=== Stored entries ===
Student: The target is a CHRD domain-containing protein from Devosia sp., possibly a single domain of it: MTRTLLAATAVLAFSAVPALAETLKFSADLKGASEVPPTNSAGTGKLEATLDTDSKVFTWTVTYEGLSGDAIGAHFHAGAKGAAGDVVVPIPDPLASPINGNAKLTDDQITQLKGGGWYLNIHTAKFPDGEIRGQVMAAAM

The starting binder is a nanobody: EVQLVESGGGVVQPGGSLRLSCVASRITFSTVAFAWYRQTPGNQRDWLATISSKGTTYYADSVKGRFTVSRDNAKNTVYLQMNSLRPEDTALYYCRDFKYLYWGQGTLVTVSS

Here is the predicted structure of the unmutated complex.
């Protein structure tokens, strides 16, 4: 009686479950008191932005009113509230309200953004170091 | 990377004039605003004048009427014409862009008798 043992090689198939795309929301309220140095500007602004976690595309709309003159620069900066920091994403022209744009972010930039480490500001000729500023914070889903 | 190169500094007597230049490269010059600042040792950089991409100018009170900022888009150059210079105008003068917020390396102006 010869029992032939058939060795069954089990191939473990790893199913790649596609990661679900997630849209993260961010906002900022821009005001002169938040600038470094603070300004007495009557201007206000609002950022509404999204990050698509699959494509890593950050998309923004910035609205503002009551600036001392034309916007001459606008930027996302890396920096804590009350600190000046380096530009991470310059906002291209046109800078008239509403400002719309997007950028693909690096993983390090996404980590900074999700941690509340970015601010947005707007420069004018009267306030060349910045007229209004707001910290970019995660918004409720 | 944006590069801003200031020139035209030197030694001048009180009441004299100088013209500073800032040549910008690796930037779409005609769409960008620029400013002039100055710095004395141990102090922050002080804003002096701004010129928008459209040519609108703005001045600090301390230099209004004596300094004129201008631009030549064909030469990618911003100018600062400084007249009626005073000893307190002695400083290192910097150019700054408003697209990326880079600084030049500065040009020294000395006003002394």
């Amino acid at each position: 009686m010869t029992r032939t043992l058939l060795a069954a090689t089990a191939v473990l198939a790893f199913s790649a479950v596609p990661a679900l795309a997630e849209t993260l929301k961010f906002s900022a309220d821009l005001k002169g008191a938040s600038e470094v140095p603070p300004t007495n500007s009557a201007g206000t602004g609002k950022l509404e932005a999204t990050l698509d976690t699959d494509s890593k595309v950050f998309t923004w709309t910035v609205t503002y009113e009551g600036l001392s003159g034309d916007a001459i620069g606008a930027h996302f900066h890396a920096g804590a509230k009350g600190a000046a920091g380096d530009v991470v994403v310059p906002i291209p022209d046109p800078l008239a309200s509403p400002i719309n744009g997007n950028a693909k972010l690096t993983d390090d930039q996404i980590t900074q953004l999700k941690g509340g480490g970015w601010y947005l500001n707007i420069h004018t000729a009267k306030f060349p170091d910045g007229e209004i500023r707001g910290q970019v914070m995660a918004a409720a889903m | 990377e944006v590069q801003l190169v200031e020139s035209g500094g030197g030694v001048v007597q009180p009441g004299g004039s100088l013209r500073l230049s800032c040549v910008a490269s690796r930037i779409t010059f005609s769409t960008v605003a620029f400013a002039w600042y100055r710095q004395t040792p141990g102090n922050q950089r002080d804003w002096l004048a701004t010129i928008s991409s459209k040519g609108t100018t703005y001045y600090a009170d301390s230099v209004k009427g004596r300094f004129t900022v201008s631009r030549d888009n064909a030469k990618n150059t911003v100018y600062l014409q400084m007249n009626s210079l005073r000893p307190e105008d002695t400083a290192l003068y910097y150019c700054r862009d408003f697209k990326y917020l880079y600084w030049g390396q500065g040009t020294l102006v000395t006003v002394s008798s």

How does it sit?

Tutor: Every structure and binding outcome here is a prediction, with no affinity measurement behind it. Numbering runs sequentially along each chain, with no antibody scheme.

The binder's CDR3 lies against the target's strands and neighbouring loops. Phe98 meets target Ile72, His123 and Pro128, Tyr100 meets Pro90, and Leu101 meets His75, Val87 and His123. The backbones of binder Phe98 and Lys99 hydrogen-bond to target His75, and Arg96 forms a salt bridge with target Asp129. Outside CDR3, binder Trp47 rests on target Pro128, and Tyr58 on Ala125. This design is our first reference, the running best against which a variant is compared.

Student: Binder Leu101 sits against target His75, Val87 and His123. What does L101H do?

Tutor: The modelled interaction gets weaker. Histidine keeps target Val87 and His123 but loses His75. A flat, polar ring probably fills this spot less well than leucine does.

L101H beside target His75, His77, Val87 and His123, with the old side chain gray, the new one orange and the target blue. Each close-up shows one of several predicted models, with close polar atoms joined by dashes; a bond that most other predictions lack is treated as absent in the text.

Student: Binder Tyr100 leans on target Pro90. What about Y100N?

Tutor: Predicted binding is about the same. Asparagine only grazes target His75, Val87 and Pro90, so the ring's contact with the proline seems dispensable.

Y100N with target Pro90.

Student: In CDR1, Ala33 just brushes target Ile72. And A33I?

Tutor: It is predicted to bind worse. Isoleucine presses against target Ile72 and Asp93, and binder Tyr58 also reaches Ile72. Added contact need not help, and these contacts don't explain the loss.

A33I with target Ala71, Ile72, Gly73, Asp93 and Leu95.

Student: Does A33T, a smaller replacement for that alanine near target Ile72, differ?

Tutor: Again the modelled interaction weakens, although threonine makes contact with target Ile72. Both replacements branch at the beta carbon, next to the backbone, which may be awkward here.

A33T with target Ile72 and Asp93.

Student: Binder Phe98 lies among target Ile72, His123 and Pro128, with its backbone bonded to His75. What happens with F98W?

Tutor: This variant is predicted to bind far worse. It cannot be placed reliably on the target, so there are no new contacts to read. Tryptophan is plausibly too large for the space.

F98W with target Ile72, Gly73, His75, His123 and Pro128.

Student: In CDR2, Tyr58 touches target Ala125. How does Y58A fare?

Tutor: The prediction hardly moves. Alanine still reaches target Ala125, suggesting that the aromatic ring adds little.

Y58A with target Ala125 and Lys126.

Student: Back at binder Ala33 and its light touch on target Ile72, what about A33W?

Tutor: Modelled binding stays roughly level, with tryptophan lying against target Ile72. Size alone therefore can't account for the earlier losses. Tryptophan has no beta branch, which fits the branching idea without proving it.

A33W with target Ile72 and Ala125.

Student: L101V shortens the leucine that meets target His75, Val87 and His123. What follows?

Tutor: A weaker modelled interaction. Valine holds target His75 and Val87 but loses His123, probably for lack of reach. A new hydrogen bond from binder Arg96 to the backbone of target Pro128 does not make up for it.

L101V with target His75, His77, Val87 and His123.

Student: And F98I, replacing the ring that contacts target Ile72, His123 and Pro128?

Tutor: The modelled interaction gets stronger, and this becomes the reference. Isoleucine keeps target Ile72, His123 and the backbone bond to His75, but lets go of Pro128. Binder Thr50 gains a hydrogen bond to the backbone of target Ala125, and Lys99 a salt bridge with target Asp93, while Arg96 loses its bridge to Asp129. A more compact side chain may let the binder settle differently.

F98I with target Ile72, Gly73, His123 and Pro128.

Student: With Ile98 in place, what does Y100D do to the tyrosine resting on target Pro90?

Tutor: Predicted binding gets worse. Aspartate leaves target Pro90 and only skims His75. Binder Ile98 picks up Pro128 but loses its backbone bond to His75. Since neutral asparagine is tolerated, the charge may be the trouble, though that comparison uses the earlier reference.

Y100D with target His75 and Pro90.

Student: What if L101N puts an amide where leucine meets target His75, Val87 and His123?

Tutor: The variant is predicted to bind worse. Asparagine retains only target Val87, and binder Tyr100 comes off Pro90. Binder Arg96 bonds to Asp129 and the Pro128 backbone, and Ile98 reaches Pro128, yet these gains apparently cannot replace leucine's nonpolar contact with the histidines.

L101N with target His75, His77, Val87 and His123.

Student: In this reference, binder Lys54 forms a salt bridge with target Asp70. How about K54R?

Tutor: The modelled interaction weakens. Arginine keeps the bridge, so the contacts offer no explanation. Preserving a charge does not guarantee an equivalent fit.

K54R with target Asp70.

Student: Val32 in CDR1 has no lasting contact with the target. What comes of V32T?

=== Exercise details ===
The string "forms" marks the lines to copy; report each of them from the data above.

=== Exercise output ===
The binder's CDR3 lies against the target's strands and neighbouring loops. Phe98 meets target Ile72, His123 and Pro128, Tyr100 meets Pro90, and Leu101 meets His75, Val87 and His123. The backbones of binder Phe98 and Lys99 hydrogen-bond to target His75, and Arg96 forms a salt bridge with target Asp129. Outside CDR3, binder Trp47 rests on target Pro128, and Tyr58 on Ala125. This design is our first reference, the running best against which a variant is compared.
Student: In this reference, binder Lys54 forms a salt bridge with target Asp70. How about K54R?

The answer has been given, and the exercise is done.